Read the data below line by line and copy each one with "that" in it.

○ ○ ○ ○ ○

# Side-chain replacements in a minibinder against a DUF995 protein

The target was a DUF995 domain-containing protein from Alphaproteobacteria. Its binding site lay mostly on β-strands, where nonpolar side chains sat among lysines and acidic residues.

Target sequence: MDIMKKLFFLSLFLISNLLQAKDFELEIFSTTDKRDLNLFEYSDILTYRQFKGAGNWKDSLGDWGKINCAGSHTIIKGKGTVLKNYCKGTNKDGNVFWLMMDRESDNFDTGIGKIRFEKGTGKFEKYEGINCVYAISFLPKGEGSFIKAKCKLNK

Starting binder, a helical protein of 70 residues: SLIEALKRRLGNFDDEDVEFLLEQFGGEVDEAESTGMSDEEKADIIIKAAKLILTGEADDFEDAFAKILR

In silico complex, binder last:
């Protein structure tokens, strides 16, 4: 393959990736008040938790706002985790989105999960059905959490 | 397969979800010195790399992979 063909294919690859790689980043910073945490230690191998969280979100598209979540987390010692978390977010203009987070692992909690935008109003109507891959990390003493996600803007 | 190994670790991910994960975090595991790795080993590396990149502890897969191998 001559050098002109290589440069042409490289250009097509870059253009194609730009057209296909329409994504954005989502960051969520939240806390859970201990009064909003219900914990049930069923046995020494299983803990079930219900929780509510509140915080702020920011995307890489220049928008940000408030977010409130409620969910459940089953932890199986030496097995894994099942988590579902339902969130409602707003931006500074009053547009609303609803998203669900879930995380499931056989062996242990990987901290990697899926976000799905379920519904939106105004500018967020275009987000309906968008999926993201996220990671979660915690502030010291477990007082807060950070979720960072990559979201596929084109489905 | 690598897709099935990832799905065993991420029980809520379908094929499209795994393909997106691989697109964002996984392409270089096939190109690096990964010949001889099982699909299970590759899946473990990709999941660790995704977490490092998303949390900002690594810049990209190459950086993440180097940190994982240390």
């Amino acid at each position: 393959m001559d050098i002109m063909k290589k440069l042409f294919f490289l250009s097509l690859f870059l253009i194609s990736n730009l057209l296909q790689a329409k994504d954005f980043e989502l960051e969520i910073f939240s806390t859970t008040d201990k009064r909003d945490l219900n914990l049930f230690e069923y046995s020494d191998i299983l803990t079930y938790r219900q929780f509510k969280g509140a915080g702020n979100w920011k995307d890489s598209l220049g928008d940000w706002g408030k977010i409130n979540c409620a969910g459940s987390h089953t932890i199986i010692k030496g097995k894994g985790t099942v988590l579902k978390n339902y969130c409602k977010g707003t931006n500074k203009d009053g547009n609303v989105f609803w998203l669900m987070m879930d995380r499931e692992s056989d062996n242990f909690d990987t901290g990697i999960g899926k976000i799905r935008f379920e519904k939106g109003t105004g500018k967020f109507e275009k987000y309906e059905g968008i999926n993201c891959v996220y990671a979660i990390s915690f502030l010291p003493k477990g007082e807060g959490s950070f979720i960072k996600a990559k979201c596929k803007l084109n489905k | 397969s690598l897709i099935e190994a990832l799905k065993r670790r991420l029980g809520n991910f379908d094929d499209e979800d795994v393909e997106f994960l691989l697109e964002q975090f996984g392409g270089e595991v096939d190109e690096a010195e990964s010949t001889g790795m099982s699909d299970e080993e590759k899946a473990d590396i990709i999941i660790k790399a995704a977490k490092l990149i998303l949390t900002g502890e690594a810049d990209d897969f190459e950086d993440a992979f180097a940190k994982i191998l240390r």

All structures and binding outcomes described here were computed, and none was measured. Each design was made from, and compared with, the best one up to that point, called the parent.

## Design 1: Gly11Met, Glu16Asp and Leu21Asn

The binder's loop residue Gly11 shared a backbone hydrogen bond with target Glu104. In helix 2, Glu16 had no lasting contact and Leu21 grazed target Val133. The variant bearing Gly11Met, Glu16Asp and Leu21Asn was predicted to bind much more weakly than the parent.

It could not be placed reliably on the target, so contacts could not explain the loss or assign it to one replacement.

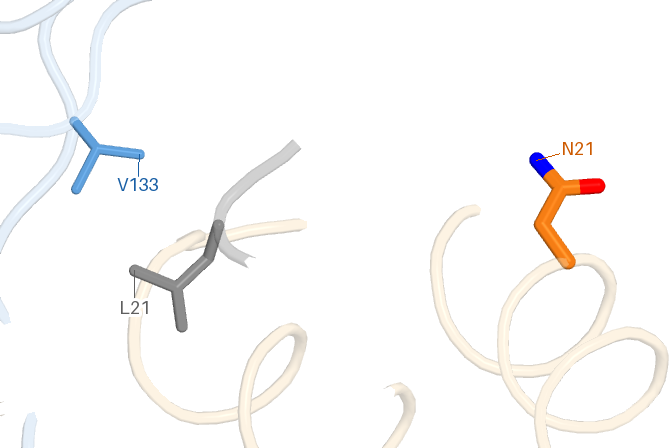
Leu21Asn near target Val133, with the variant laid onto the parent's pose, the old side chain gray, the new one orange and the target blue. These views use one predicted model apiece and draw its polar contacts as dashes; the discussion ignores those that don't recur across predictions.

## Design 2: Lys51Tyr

○ ○ ○ ○ ○

# Written solution:
All structures and binding outcomes described here were computed, and none was measured. Each design was made from, and compared with, the best one up to that point, called the parent.
Leu21Asn near target Val133, with the variant laid onto the parent's pose, the old side chain gray, the new one orange and the target blue. These views use one predicted model apiece and draw its polar contacts as dashes; the discussion ignores those that don't recur across predictions.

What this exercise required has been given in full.